Además, hay otro aspecto que se debe abordar y que tiene que ver con el envejecimiento de las plantillas. La OCDE establece como composición óptima de las plantillas la que da 0,5 como resultado de dividir el número de docentes menores de 30 años por el de mayores de 50 años. Es decir, debería haber un docente menor de 30 años por cada dos mayores de 50. En el caso de España, esa ratio es de 0,15, uno de cada siete, por lo que es evidente el envejecimiento de las plantillas.
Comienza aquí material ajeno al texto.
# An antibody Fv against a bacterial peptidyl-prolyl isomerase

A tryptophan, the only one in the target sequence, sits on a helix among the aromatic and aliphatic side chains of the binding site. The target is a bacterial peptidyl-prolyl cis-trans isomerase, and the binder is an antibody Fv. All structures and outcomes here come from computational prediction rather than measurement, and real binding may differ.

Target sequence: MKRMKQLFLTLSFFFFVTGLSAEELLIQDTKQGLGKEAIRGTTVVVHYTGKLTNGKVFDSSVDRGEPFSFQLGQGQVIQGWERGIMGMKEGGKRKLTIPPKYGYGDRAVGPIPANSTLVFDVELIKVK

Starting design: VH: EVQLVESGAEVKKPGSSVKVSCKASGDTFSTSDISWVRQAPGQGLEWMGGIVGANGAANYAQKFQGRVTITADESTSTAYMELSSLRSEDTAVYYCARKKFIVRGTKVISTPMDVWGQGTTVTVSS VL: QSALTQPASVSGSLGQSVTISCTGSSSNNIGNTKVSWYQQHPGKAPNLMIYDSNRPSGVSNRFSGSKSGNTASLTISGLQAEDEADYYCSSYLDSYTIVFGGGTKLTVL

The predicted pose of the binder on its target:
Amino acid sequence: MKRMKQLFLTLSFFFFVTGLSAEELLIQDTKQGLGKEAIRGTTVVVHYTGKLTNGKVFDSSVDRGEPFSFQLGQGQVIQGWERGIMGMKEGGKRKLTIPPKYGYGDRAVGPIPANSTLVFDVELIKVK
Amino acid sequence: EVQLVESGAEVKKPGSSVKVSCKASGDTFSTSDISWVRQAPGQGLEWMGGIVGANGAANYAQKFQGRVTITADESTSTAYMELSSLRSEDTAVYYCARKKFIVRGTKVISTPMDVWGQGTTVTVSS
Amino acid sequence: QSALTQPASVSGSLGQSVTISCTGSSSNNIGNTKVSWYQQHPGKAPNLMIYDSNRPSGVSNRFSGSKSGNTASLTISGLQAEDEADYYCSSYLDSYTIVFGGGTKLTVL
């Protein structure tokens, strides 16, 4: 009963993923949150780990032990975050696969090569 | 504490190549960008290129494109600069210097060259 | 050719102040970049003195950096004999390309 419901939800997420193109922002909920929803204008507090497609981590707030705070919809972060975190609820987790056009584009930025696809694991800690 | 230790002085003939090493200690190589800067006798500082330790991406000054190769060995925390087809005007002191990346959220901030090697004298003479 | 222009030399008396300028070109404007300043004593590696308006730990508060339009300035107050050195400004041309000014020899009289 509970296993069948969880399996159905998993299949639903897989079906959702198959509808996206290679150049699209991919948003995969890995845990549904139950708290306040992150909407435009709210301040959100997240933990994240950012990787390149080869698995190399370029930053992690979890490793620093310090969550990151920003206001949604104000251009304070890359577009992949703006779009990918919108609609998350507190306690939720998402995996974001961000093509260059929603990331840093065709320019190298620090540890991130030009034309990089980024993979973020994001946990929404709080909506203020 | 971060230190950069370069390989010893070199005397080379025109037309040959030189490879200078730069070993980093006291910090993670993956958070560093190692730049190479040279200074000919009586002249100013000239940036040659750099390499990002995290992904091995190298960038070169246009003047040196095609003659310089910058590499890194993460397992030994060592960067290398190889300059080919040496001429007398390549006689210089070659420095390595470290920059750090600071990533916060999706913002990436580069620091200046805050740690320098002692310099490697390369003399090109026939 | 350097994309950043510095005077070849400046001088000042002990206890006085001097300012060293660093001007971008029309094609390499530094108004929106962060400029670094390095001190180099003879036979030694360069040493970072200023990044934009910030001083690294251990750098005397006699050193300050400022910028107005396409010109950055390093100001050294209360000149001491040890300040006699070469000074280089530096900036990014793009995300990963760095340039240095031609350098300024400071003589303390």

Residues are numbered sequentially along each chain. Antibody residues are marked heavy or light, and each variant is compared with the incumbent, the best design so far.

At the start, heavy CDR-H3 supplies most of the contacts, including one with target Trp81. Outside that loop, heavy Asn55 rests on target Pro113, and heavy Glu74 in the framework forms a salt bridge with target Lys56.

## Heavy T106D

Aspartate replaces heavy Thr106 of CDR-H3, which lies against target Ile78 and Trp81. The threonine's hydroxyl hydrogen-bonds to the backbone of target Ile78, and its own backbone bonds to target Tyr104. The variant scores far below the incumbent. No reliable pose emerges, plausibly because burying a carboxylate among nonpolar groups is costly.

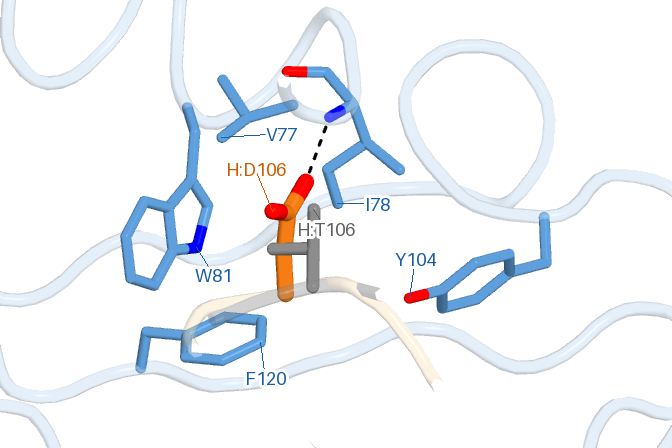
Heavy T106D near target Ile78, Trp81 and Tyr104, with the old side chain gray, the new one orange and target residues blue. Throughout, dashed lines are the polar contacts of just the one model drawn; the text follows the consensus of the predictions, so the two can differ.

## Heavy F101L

Desde 2009 este cociente ha ido disminuyendo progresivamente desde el 0,31 hasta el 0,15 del curso 2017-2018, es decir, en 2009 había 3 docentes menores de 30 por cada 10 mayores de 50 años, mientras que en 2018 había 1, muy lejos de los 5 de cada 10 que tendría que haber de manera óptima.
Si bien la ratio es significativa, más impactante resulta si la traducimos en el número de plazas que deberían ser ocupadas por menores de 30 años. En 2009 deberían haber estado ejerciendo 67.117 docentes menores de 30, pero la realidad es que en el Estado solo había 42.099, es decir, 25.018 docentes menos de los necesarios.
En 2018, tras el desplome del profesorado menor de 30 años y el envejecimiento de las plantillas, el número óptimo de docentes debería haber sido de 92.074, es decir, 63.738 menores de 30 años más de los que hay en la práctica, que alcanza apenas los 28.336. La contratación de este número de profesionales permitiría, a la vez, reducir las ratios de alumnado por grupo a 15 en Educación Infantil, 20 en Educación Primaria y 25 en ESO, y conllevaría una inversión de algo más de 2.700 millones de euros.